- _Records provided_:
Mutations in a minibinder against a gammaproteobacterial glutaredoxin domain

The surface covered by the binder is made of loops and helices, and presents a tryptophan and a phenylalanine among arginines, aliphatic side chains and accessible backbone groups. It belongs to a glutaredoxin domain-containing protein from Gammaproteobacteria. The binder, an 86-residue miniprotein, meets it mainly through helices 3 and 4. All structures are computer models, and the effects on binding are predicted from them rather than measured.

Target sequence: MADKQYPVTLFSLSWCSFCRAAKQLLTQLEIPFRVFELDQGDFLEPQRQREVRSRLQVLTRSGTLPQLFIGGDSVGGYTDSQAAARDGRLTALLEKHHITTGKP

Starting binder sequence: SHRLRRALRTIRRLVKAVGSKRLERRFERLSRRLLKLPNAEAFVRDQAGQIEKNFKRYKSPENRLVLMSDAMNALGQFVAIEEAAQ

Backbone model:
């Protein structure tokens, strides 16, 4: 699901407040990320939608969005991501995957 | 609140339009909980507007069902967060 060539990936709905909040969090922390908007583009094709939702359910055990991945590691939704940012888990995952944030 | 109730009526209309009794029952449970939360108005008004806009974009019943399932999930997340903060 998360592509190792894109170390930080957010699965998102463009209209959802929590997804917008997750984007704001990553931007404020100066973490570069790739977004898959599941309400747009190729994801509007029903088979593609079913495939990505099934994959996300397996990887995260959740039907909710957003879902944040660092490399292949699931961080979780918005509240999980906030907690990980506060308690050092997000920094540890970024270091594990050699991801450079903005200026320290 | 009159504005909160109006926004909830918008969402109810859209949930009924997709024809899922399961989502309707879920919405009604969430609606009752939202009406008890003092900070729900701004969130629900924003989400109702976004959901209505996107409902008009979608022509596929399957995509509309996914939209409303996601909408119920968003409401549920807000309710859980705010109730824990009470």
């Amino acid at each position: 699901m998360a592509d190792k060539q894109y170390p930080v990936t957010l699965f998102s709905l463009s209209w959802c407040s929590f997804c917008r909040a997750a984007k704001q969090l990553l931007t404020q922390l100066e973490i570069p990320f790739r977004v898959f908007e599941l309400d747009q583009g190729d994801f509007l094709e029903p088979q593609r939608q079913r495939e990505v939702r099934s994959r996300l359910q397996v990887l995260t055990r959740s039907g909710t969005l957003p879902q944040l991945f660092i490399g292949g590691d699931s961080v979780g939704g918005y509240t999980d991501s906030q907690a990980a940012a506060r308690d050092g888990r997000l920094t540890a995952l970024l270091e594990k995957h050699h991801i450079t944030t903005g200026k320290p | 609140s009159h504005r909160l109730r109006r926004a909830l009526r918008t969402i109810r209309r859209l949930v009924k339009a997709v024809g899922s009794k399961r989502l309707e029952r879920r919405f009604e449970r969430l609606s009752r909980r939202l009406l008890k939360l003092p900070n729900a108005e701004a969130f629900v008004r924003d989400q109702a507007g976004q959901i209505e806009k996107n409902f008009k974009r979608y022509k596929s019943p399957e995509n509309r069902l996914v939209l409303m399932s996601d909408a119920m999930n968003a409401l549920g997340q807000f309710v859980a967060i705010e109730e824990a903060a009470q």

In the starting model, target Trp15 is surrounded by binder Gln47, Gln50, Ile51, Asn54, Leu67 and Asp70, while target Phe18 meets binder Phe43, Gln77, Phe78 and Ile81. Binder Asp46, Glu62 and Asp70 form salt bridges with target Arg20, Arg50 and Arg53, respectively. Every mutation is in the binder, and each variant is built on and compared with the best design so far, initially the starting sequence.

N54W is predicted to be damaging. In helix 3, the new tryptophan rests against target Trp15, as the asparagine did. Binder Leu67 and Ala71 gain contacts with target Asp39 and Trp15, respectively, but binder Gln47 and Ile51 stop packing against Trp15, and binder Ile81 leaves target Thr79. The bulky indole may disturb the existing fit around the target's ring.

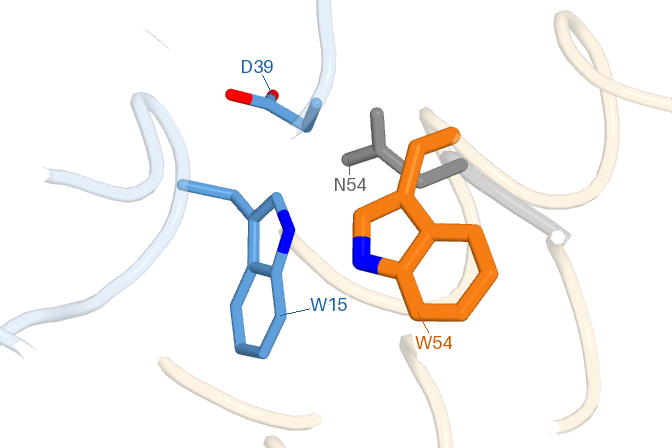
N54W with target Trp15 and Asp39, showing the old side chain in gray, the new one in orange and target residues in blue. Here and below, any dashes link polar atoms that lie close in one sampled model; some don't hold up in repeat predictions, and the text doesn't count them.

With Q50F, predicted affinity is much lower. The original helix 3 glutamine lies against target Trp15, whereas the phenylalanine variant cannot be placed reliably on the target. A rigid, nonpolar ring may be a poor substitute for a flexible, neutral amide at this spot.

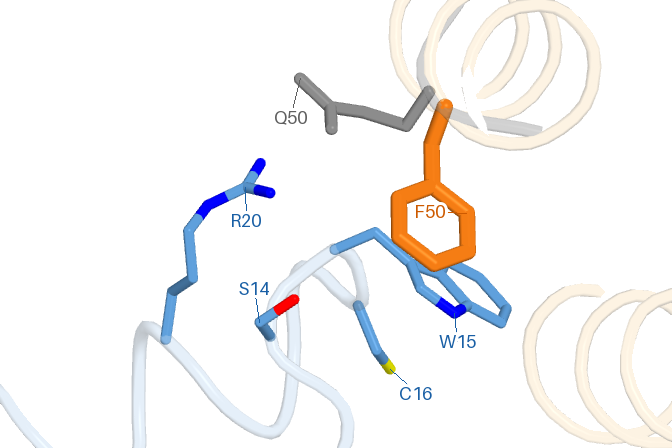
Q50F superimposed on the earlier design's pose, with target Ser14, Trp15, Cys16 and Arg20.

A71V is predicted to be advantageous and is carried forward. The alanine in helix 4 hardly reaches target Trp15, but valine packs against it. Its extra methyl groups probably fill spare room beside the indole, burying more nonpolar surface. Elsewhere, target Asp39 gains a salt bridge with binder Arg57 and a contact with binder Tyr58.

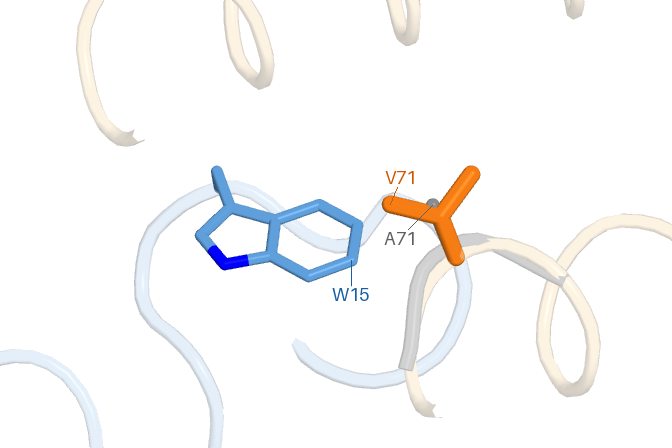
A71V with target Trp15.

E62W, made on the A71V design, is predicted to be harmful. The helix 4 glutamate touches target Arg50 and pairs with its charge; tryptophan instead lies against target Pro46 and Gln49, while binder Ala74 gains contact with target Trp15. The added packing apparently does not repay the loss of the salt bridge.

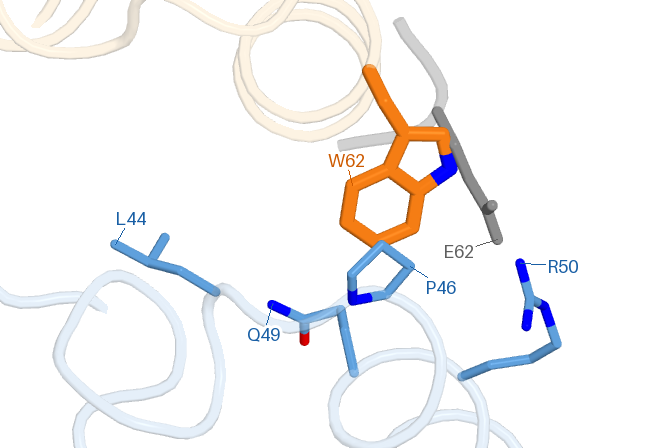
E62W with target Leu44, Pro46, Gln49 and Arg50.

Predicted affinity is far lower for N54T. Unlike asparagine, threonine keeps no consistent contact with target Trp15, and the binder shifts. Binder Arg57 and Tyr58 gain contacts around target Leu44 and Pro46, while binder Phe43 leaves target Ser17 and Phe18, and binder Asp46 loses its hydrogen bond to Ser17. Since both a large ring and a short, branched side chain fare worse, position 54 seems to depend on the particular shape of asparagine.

- _Task instructions_:
From the line containing "A71V is predicted" through the last line of the data above, write out every line word for word, and nothing else. Do not include the pictures.

- _Result of this task_:
A71V is predicted to be advantageous and is carried forward. The alanine in helix 4 hardly reaches target Trp15, but valine packs against it. Its extra methyl groups probably fill spare room beside the indole, burying more nonpolar surface. Elsewhere, target Asp39 gains a salt bridge with binder Arg57 and a contact with binder Tyr58.

A71V with target Trp15.

E62W, made on the A71V design, is predicted to be harmful. The helix 4 glutamate touches target Arg50 and pairs with its charge; tryptophan instead lies against target Pro46 and Gln49, while binder Ala74 gains contact with target Trp15. The added packing apparently does not repay the loss of the salt bridge.

E62W with target Leu44, Pro46, Gln49 and Arg50.

Predicted affinity is far lower for N54T. Unlike asparagine, threonine keeps no consistent contact with target Trp15, and the binder shifts. Binder Arg57 and Tyr58 gain contacts around target Leu44 and Pro46, while binder Phe43 leaves target Ser17 and Phe18, and binder Asp46 loses its hydrogen bond to Ser17. Since both a large ring and a short, branched side chain fare worse, position 54 seems to depend on the particular shape of asparagine.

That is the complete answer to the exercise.